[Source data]

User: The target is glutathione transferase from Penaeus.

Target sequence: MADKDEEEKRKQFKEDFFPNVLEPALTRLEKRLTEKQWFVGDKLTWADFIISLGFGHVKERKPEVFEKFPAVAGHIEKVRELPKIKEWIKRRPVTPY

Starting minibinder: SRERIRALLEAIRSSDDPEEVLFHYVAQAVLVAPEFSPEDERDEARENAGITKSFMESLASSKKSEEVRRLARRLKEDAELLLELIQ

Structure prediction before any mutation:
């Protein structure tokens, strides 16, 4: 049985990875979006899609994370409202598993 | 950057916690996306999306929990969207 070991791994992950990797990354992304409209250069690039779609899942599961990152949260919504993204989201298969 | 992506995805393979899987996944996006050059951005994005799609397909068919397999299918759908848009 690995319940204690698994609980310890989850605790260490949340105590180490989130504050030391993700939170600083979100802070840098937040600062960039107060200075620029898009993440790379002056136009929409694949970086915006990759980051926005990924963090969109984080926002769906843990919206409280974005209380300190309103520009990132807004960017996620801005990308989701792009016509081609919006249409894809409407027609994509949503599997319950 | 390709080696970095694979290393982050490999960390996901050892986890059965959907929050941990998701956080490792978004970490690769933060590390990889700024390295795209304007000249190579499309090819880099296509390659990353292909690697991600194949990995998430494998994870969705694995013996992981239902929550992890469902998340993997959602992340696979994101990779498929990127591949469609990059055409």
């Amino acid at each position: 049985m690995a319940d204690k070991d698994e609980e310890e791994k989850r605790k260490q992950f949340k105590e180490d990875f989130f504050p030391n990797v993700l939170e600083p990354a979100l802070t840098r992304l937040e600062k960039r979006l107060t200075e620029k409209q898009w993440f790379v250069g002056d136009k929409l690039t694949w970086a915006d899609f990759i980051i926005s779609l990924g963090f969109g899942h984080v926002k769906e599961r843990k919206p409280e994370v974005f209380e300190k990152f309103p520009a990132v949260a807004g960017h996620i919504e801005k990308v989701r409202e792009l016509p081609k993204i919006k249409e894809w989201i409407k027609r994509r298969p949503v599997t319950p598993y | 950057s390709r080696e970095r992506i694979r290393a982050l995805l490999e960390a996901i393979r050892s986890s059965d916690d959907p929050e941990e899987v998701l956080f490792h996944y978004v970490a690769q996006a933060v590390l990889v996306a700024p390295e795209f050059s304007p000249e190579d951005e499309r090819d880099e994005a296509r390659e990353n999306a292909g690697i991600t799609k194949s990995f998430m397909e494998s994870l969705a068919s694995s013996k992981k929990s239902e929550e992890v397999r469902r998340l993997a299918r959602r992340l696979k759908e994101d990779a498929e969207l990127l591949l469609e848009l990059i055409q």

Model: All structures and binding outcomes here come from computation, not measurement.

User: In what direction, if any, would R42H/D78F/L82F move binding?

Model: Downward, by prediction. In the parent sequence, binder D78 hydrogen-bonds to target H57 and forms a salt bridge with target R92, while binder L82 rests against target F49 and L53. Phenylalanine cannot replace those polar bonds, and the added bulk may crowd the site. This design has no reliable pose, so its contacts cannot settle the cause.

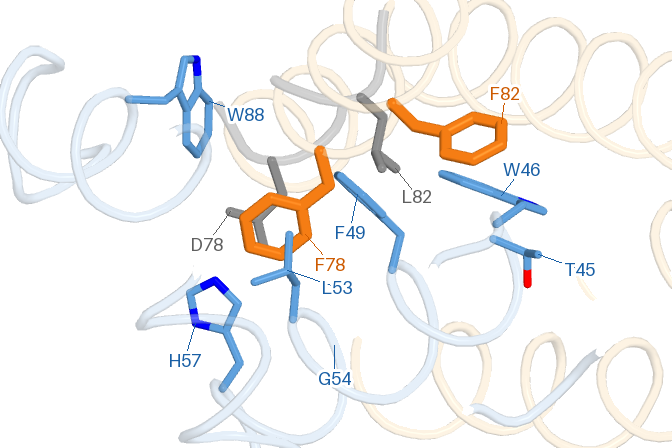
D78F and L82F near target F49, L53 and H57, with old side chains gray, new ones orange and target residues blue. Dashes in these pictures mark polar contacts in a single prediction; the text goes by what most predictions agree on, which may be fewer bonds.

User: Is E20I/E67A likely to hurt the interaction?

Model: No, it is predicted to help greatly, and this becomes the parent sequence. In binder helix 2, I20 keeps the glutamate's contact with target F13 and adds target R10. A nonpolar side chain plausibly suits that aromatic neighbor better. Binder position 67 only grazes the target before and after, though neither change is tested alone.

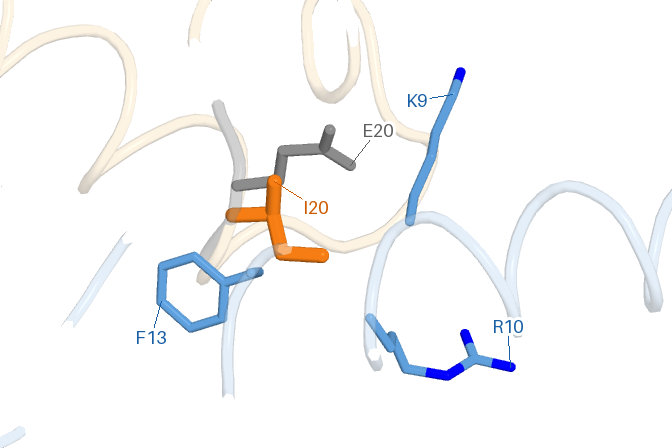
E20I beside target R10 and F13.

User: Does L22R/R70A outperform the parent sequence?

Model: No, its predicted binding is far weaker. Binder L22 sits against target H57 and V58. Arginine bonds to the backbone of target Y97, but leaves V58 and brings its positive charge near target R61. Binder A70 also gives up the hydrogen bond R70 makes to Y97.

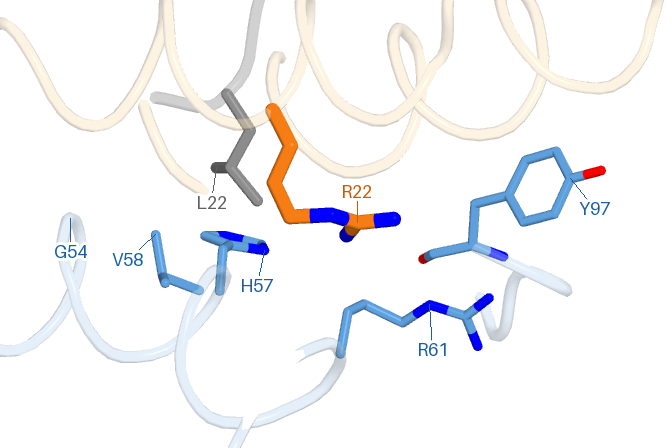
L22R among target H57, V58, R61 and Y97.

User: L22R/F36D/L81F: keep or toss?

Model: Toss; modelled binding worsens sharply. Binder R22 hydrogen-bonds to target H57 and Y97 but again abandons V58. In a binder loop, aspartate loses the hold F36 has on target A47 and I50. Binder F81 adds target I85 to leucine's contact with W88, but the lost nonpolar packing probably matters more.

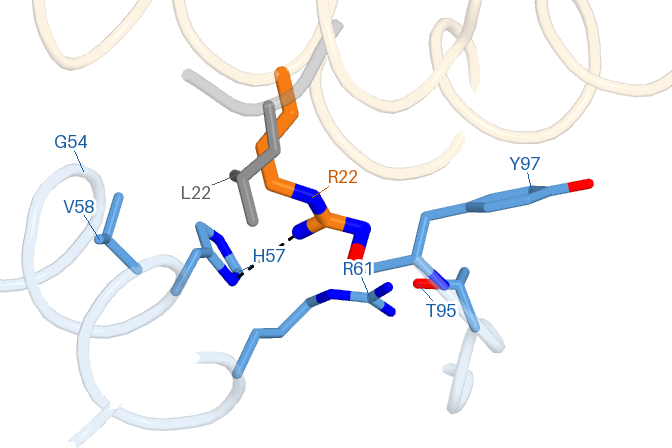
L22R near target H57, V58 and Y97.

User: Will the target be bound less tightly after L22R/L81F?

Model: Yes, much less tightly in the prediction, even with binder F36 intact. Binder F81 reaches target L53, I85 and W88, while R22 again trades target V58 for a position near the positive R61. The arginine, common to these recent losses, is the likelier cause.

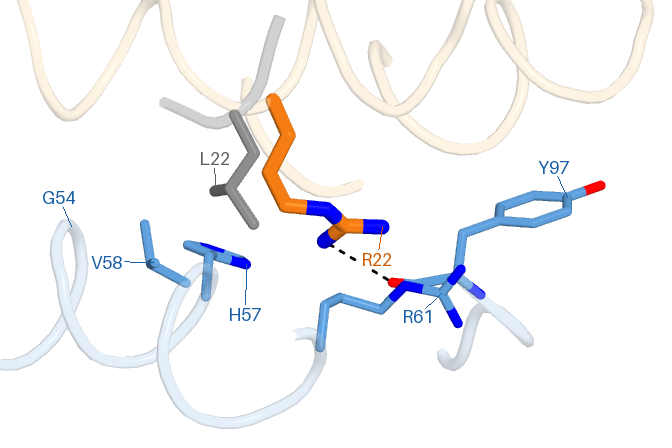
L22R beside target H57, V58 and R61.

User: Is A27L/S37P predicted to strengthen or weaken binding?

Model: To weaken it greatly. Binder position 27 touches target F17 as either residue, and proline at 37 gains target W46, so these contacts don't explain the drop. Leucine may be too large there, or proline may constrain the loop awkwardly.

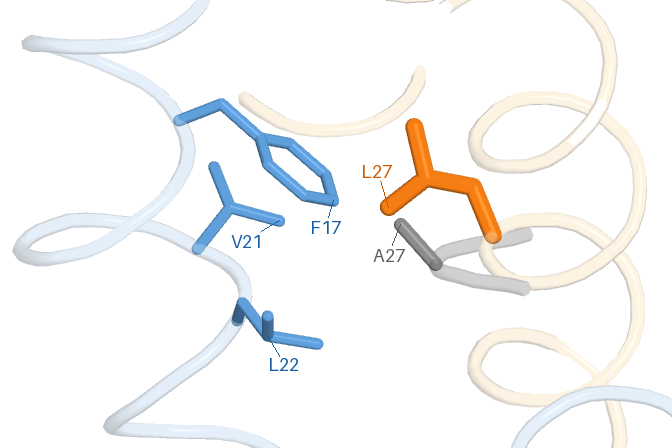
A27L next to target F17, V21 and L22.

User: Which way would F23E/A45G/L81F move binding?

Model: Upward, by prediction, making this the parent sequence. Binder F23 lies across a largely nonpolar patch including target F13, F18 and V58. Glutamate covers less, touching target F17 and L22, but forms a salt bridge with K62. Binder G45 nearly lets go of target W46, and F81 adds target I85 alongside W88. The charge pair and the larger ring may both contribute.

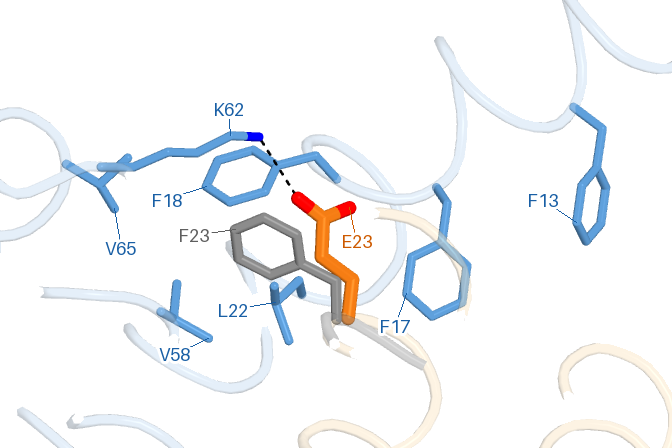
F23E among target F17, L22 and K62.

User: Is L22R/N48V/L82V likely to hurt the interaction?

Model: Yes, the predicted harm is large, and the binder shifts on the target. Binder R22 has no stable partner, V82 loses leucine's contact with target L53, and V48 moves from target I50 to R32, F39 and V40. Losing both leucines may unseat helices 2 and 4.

Task to carry out:
From the line that holds "E20I beside target R10 and F13." to the last line of the records, please copy each line exactly and nothing else. Pictures stay out.

Exercise solution:
E20I beside target R10 and F13.

User: Does L22R/R70A outperform the parent sequence?

Model: No, its predicted binding is far weaker. Binder L22 sits against target H57 and V58. Arginine bonds to the backbone of target Y97, but leaves V58 and brings its positive charge near target R61. Binder A70 also gives up the hydrogen bond R70 makes to Y97.

L22R among target H57, V58, R61 and Y97.

User: L22R/F36D/L81F: keep or toss?

Model: Toss; modelled binding worsens sharply. Binder R22 hydrogen-bonds to target H57 and Y97 but again abandons V58. In a binder loop, aspartate loses the hold F36 has on target A47 and I50. Binder F81 adds target I85 to leucine's contact with W88, but the lost nonpolar packing probably matters more.

L22R near target H57, V58 and Y97.

User: Will the target be bound less tightly after L22R/L81F?

Model: Yes, much less tightly in the prediction, even with binder F36 intact. Binder F81 reaches target L53, I85 and W88, while R22 again trades target V58 for a position near the positive R61. The arginine, common to these recent losses, is the likelier cause.

L22R beside target H57, V58 and R61.

User: Is A27L/S37P predicted to strengthen or weaken binding?

Model: To weaken it greatly. Binder position 27 touches target F17 as either residue, and proline at 37 gains target W46, so these contacts don't explain the drop. Leucine may be too large there, or proline may constrain the loop awkwardly.

A27L next to target F17, V21 and L22.

User: Which way would F23E/A45G/L81F move binding?

Model: Upward, by prediction, making this the parent sequence. Binder F23 lies across a largely nonpolar patch including target F13, F18 and V58. Glutamate covers less, touching target F17 and L22, but forms a salt bridge with K62. Binder G45 nearly lets go of target W46, and F81 adds target I85 alongside W88. The charge pair and the larger ring may both contribute.

F23E among target F17, L22 and K62.

User: Is L22R/N48V/L82V likely to hurt the interaction?

Model: Yes, the predicted harm is large, and the binder shifts on the target. Binder R22 has no stable partner, V82 loses leucine's contact with target L53, and V48 moves from target I50 to R32, F39 and V40. Losing both leucines may unseat helices 2 and 4.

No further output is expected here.